The doors of the courts must always be open, so that members of the public may come and see for themselves that justice is done. The distrust of secret trials is rooted in the dislike of any democratic state for the practices of the Spanish Inquisition, the English Court of Star Chamber and the French monarchy's abuse of the lettre de cachet. The purpose of having public criminal trials is so that the accused is fairly dealt with and not unjustly condemned.
But sometimes a party may not want any publicity. In the 1960s, brewers Beamish and Crawford Ltd were litigants and sought to have the action tried in Dublin, rather than Cork (where the firm was based) on the basis that the evidence that would likely be given would cause them harmful publicity.
In rejecting this request, Chief Justice O Dalaigh was clear: "Publicity, deserved or otherwise, is inseparable from the administration of justice in public. I cannot accept that the fact that the trial will, for one of the parties, attract more undesirable publicity in one venue than in another is a matter properly to be taken into account in determining the venue."
So if it is clear that the public are to be admitted to courts not as a concession but as an entitlement and to take written accounts of what is going on there if they so wish, what is wrong with allowing TV cameras in court?
I think in principle there is no difference. Indeed, I have a memory of some cases where the numbers attending were so large that adjoining courtrooms had to be pressed into service and proceedings were relayed there by an internal camera.
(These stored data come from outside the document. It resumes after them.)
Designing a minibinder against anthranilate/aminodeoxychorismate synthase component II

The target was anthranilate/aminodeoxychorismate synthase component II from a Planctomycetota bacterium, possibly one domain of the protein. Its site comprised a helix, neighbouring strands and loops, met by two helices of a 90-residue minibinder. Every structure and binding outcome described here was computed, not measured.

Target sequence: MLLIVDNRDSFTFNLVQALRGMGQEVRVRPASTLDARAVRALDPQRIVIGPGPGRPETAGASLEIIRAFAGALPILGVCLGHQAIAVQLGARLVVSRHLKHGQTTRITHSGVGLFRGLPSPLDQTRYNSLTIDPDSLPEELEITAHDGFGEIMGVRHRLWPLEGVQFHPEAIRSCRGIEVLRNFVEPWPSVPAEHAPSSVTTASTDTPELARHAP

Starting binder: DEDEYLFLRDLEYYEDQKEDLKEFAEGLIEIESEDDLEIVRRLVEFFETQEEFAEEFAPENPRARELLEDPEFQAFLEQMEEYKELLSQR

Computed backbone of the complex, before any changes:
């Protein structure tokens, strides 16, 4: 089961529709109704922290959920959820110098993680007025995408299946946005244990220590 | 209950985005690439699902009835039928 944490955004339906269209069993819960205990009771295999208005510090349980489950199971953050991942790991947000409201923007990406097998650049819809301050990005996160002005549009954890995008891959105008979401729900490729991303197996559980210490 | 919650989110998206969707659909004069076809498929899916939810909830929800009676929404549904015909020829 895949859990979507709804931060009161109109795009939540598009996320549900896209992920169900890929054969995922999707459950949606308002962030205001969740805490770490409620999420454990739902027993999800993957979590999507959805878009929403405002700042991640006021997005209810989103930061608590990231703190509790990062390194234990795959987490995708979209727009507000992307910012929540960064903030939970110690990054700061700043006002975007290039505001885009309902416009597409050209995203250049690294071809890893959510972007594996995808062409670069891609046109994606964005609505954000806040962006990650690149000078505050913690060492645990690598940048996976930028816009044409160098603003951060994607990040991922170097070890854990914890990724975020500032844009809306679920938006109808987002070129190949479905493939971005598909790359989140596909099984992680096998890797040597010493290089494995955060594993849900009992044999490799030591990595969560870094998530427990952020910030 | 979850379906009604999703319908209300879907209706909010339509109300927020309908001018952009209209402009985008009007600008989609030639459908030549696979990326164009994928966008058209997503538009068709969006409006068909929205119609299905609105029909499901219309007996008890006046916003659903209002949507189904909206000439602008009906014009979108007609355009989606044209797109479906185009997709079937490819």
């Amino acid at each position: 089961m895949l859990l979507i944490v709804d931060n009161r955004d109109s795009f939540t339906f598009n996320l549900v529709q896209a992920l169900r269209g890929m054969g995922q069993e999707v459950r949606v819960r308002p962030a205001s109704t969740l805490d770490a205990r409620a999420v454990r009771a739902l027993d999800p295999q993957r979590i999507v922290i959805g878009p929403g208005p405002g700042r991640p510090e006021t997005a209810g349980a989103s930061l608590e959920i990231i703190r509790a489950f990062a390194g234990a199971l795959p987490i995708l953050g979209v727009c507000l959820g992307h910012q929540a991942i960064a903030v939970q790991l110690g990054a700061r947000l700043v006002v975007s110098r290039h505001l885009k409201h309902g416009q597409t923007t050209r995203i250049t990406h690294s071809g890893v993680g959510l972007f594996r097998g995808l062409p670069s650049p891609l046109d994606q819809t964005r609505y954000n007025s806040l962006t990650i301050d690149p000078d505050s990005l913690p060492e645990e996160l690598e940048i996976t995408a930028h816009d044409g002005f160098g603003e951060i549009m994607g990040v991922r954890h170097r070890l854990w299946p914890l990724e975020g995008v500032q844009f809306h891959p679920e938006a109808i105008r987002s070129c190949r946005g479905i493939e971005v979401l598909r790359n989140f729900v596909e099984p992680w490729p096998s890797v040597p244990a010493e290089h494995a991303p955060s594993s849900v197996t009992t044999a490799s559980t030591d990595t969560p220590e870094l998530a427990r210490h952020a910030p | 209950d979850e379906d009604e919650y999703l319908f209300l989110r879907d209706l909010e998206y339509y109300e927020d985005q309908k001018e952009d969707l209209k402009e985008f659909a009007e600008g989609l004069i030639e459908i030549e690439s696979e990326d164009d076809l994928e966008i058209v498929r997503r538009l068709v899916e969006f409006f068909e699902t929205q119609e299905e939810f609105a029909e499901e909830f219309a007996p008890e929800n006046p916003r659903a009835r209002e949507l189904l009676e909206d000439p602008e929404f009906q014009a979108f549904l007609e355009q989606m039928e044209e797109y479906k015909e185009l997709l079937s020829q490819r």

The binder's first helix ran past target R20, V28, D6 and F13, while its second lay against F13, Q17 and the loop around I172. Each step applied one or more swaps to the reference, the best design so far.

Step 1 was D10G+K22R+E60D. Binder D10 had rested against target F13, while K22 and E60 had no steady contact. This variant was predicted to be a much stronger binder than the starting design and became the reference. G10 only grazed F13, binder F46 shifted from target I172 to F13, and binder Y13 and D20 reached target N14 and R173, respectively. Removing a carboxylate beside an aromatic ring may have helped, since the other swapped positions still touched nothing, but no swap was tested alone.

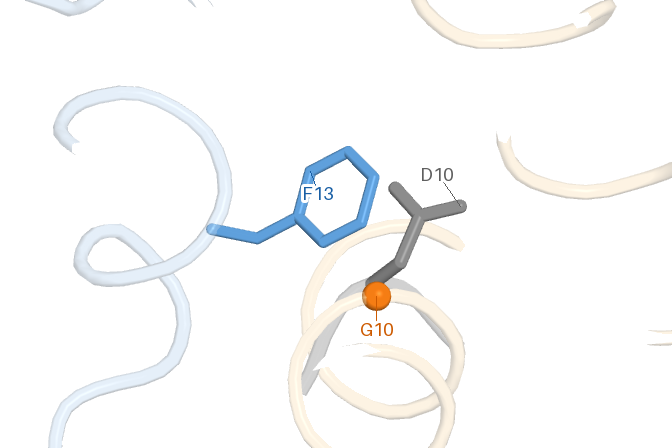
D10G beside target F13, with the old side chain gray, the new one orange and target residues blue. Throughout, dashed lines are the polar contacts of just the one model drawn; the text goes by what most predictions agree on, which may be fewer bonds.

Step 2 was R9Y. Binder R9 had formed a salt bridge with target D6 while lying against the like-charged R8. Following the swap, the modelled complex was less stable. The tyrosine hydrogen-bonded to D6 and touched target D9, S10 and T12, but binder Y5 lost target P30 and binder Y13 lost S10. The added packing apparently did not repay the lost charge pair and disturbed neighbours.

But is there any difference between that and allowing a nationwide audience to observe the proceedings on their television sets?
In the trial of Anders Breivik in Oslo for the murder of 77 victims, the only issue was whether he should be found insane, as sought by the prosecution, or sane, as contended by the defence. Much harrowing evidence was relayed on television -- although the court curtailed some of this.
The trial culminated with a finding that he was criminally sane, although with a complete disregard for others. Breivik's reaction was to "apologise" to "militant nationalists" for not having killed more than 77 people.
Here is an example of a democratic state electing to allow in television cameras. It must be stressed, however, that the Norwegian court comprised five judges without a jury. In our criminal justice system -- aside from the Special Court -- criminal trials are held with a judge presiding but with the verdict residing with a jury. So the televising of such trials would give rise to problems.
For example, jurors are asked not to discuss the case they are trying with anyone during any recess and not to look on the internet for information. A televised trial would put further temptation in a juror's path if extracts were played in front of family members. How could they then avoid a discussion?
I see no problem in allowing cameras in court where there are judges only involved, but with jury cases the outstanding requirement that justice is done must prevail over any benefits the enhanced publicity would bring. Even in a non-jury context, extreme delicacy would have to be employed but producers are adept at adjusting their skills to the required circumstances.
Finally, while the Constitution guarantees the public access to the courts, this does not extend to TV cameras. Their access would have to be regulated by the courts to ensure that business is conducted in a seemly and non-disruptive fashion.